------ Records provided

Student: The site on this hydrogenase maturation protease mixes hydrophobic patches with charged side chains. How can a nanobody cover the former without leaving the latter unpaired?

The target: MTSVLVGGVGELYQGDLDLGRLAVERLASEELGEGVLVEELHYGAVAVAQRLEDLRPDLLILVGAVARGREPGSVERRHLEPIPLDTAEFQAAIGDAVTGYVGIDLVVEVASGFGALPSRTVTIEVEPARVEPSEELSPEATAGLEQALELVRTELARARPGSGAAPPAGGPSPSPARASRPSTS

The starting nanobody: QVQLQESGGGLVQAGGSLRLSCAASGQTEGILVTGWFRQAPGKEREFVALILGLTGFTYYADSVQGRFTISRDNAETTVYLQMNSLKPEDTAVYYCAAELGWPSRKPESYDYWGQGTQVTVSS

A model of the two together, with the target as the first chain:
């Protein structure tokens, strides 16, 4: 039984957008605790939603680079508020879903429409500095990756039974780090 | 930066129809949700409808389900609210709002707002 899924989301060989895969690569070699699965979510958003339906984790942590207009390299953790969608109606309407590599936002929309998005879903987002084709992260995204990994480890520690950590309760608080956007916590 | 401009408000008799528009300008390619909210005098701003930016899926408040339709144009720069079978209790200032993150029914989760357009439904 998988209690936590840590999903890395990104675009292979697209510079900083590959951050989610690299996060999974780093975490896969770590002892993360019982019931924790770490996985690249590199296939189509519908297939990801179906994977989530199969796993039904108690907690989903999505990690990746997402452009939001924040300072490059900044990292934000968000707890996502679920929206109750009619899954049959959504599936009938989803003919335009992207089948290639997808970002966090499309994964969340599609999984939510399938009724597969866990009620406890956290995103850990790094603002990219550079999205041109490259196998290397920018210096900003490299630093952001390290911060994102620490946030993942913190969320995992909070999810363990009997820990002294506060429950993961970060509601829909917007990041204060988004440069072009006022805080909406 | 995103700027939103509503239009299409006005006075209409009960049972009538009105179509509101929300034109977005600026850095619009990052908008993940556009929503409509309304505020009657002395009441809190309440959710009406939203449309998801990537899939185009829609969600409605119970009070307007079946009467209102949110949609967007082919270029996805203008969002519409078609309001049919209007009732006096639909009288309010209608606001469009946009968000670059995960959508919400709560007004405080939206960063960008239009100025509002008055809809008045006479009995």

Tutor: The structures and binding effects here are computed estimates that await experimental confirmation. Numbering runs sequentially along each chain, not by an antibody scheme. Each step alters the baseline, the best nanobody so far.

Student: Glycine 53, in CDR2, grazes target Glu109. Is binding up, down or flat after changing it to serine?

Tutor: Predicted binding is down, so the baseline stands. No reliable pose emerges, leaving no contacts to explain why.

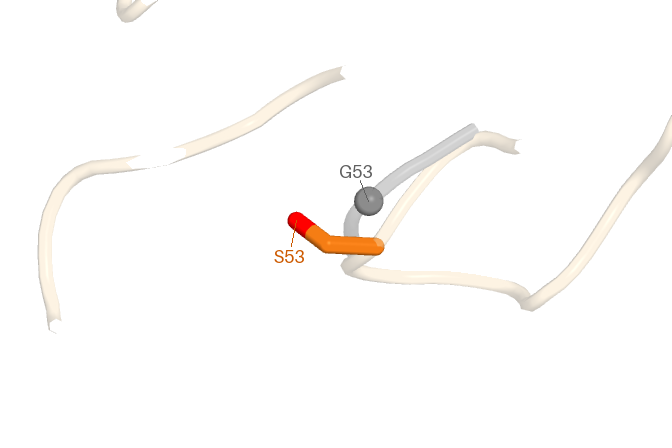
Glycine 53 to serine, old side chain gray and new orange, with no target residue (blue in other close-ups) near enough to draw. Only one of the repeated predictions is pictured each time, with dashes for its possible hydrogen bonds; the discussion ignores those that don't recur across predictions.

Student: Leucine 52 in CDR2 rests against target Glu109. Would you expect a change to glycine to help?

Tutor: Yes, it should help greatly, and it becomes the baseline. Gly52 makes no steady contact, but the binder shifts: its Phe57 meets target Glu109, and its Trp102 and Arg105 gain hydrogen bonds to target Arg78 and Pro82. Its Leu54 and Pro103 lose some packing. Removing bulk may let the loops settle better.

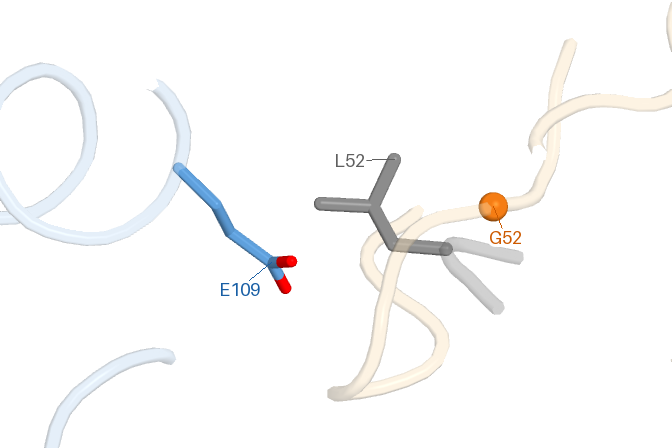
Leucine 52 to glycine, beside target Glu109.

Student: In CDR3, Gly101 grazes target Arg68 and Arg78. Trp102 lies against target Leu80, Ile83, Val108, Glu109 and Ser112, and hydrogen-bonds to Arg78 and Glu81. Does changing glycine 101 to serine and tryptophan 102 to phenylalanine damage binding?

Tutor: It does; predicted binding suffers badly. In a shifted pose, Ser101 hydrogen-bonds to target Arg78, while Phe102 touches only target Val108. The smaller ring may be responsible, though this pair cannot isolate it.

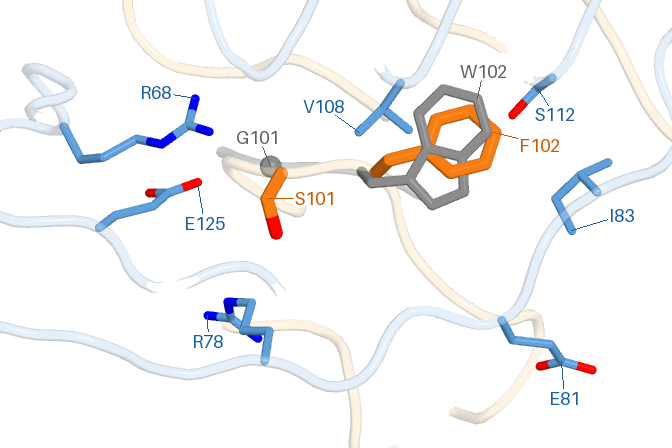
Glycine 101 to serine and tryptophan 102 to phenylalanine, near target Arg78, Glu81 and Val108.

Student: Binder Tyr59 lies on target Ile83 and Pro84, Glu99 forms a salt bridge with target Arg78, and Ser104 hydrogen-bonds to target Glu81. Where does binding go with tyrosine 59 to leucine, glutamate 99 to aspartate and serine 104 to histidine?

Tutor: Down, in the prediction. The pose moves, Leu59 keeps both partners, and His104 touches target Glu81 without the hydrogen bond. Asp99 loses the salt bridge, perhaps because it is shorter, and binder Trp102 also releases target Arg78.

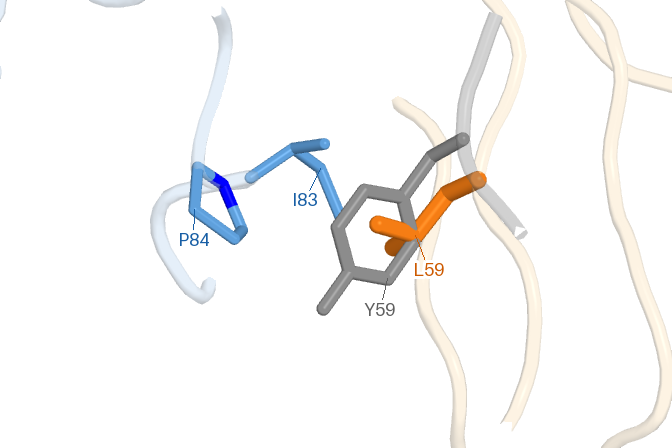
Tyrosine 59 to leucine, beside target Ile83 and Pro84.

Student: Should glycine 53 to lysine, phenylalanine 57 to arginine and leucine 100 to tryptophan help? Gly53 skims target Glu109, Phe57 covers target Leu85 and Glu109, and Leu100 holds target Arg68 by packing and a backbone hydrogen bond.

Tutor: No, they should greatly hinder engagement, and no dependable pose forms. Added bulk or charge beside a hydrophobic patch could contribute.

------------
------ Records provided

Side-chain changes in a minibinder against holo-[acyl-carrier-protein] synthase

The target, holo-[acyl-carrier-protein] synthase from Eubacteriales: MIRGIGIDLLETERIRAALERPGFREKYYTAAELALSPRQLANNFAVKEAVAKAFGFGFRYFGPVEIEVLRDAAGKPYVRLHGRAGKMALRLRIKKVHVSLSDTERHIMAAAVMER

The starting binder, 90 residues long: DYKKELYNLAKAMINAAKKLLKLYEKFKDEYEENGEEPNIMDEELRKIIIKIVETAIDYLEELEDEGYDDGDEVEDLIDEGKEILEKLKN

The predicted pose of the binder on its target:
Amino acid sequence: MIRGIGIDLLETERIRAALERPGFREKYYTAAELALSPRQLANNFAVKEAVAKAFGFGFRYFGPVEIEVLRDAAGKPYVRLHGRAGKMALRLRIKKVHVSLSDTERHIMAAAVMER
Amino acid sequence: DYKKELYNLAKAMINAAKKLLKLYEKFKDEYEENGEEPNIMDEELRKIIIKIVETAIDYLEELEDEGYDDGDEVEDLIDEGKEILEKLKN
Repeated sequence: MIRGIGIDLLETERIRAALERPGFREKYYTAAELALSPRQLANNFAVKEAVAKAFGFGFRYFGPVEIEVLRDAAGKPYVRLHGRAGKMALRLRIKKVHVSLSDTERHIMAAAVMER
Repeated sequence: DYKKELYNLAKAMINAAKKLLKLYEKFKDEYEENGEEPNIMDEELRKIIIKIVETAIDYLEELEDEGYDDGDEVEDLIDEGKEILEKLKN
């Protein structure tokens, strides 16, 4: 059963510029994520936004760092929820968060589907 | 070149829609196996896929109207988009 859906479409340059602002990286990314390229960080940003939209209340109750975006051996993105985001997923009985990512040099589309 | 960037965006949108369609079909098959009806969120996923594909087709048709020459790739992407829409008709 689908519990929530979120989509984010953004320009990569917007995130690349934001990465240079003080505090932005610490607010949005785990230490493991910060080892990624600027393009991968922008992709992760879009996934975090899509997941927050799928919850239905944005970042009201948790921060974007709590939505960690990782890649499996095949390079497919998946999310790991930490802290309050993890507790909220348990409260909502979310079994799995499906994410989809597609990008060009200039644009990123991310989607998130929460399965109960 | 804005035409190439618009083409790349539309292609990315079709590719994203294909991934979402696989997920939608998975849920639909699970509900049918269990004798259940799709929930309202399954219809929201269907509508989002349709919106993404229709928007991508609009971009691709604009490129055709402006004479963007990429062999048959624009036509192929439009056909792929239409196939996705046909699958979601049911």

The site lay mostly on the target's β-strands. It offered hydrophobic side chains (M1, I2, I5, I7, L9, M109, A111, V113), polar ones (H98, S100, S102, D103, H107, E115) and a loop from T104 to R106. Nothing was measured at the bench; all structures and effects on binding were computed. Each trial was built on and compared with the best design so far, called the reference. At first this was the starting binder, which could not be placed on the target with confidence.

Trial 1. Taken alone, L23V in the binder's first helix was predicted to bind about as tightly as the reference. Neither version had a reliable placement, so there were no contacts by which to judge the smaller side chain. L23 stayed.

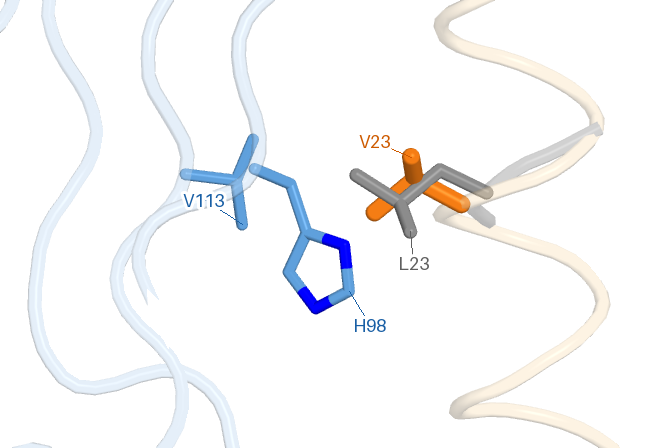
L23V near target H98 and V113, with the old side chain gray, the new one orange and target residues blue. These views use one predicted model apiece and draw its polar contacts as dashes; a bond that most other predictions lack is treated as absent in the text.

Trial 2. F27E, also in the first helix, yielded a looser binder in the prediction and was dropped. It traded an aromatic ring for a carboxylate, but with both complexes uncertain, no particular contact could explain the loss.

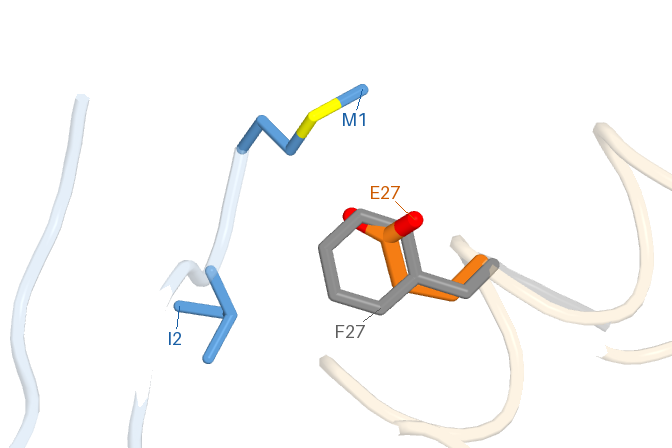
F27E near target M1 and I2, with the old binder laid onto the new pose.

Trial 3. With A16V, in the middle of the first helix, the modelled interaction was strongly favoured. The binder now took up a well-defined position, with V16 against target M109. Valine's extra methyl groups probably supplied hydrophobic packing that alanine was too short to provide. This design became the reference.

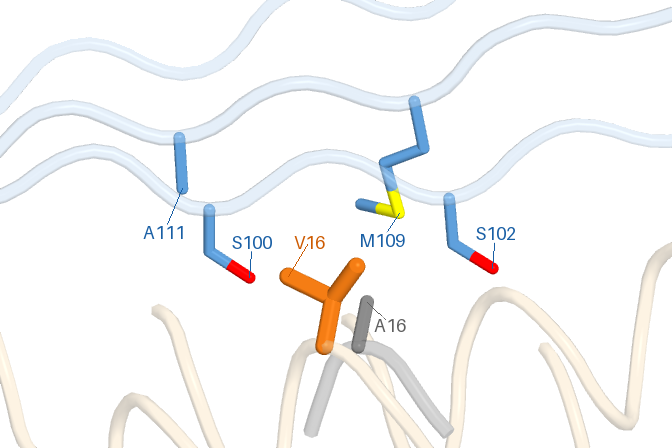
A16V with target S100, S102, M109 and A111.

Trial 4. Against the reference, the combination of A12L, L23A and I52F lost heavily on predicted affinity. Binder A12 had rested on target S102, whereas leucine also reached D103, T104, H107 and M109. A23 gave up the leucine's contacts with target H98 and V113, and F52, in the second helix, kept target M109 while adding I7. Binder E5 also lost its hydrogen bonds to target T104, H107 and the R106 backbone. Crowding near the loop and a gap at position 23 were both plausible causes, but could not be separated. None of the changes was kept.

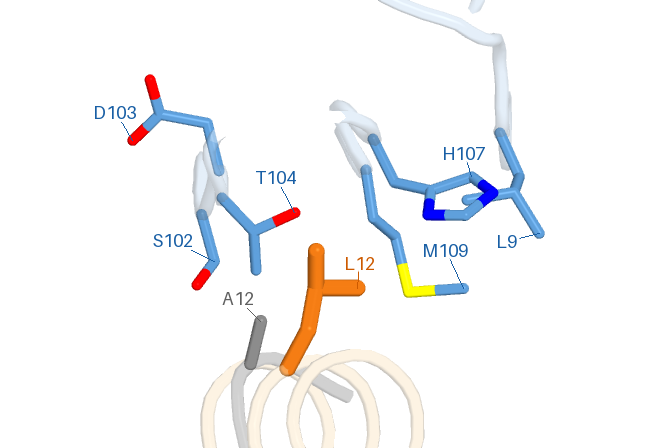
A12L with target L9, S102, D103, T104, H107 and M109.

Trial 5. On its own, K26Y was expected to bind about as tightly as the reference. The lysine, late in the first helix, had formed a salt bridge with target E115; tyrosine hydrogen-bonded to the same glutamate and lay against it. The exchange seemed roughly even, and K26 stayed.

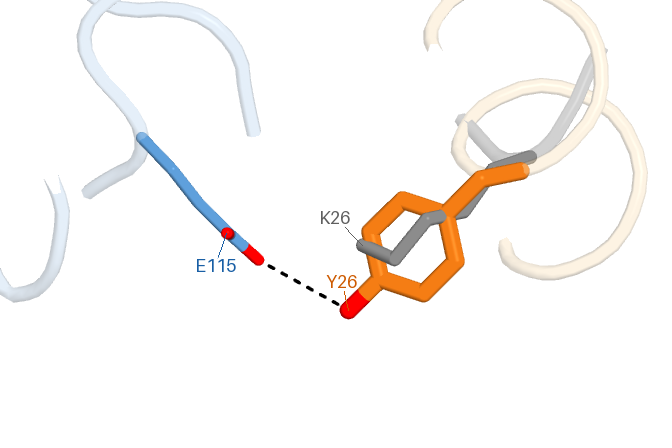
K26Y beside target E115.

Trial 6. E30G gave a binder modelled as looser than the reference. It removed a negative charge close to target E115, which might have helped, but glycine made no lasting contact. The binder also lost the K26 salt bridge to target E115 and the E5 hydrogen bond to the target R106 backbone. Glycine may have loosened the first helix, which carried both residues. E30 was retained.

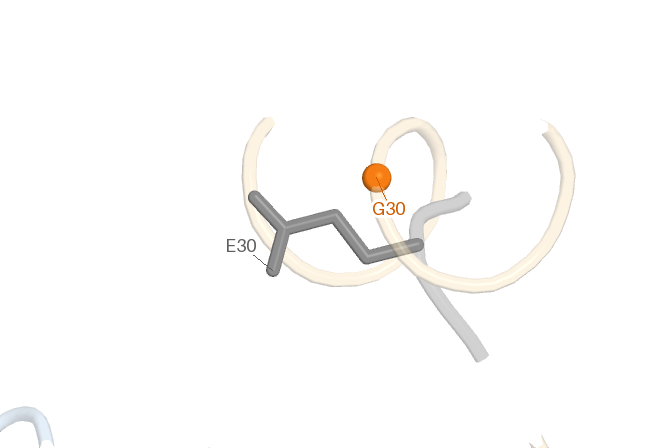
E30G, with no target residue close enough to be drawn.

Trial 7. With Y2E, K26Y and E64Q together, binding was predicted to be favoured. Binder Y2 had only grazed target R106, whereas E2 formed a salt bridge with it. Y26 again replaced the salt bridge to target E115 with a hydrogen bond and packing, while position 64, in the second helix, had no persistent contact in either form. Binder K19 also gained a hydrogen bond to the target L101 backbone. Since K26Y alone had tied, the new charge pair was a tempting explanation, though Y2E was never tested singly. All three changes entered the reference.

------------
------ Records provided

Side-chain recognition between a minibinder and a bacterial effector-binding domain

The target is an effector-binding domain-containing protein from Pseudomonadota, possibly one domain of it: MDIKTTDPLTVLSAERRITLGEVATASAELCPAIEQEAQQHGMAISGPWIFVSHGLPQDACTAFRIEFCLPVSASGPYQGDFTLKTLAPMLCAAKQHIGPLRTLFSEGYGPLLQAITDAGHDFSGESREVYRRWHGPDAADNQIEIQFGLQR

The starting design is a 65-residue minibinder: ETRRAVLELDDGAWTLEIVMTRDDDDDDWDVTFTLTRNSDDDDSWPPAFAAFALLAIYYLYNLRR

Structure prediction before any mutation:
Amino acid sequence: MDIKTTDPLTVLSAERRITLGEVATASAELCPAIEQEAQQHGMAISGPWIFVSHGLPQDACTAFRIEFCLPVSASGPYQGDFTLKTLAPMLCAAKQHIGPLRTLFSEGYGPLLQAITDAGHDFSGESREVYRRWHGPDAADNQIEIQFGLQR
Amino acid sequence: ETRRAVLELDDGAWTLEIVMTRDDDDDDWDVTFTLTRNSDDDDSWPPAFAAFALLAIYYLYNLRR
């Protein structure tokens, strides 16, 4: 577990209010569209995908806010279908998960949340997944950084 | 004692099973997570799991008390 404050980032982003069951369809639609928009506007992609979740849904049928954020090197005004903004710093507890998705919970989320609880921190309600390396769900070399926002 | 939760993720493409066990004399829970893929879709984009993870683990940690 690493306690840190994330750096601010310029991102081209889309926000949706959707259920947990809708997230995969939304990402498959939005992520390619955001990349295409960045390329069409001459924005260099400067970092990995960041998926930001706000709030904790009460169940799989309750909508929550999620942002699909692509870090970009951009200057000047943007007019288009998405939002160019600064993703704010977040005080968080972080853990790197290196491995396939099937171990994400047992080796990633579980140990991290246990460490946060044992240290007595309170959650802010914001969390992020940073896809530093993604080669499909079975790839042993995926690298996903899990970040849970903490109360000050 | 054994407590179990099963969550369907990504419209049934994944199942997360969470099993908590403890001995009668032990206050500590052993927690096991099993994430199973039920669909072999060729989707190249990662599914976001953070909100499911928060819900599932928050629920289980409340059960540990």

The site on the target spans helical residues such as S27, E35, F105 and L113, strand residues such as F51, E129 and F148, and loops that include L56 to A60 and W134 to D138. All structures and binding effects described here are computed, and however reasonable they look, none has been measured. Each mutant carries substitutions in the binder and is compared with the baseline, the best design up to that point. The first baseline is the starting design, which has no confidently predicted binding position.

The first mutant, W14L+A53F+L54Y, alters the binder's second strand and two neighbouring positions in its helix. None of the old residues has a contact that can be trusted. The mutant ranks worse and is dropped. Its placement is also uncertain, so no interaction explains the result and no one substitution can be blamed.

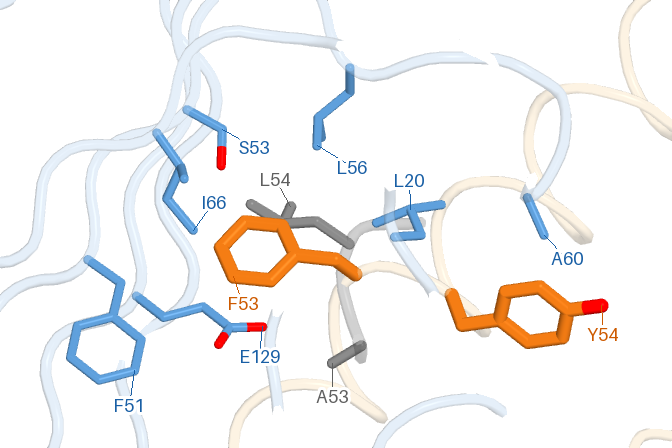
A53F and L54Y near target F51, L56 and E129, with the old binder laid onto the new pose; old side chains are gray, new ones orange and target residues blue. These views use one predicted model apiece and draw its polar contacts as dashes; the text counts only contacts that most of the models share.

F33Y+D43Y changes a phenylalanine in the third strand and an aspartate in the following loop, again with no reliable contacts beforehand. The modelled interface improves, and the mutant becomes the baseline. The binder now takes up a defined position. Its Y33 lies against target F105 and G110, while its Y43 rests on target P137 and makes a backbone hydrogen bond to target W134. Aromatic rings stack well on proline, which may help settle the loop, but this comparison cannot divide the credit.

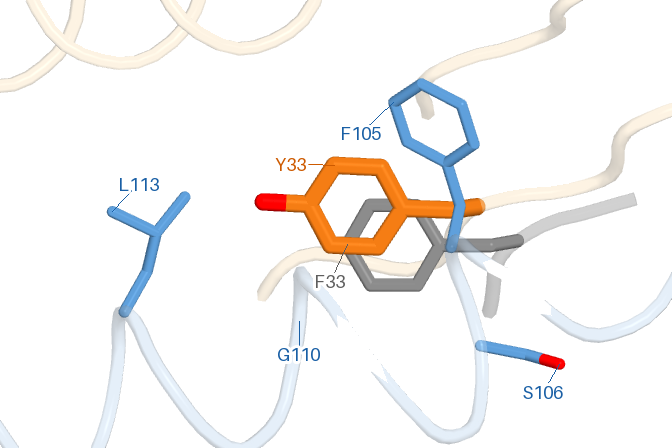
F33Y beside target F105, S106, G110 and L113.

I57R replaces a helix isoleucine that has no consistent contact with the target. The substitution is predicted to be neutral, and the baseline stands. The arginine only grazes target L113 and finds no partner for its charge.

------------

About this exercise ▸ From the records above, copy exactly the stretch from the line holding "Trial 1. Taken" through the line holding "K26Y beside target E115.", both ends included, without the pictures.

The answer ▸
Trial 1. Taken alone, L23V in the binder's first helix was predicted to bind about as tightly as the reference. Neither version had a reliable placement, so there were no contacts by which to judge the smaller side chain. L23 stayed.

L23V near target H98 and V113, with the old side chain gray, the new one orange and target residues blue. These views use one predicted model apiece and draw its polar contacts as dashes; a bond that most other predictions lack is treated as absent in the text.

Trial 2. F27E, also in the first helix, yielded a looser binder in the prediction and was dropped. It traded an aromatic ring for a carboxylate, but with both complexes uncertain, no particular contact could explain the loss.

F27E near target M1 and I2, with the old binder laid onto the new pose.

Trial 3. With A16V, in the middle of the first helix, the modelled interaction was strongly favoured. The binder now took up a well-defined position, with V16 against target M109. Valine's extra methyl groups probably supplied hydrophobic packing that alanine was too short to provide. This design became the reference.

A16V with target S100, S102, M109 and A111.

Trial 4. Against the reference, the combination of A12L, L23A and I52F lost heavily on predicted affinity. Binder A12 had rested on target S102, whereas leucine also reached D103, T104, H107 and M109. A23 gave up the leucine's contacts with target H98 and V113, and F52, in the second helix, kept target M109 while adding I7. Binder E5 also lost its hydrogen bonds to target T104, H107 and the R106 backbone. Crowding near the loop and a gap at position 23 were both plausible causes, but could not be separated. None of the changes was kept.

A12L with target L9, S102, D103, T104, H107 and M109.

Trial 5. On its own, K26Y was expected to bind about as tightly as the reference. The lysine, late in the first helix, had formed a salt bridge with target E115; tyrosine hydrogen-bonded to the same glutamate and lay against it. The exchange seemed roughly even, and K26 stayed.

K26Y beside target E115.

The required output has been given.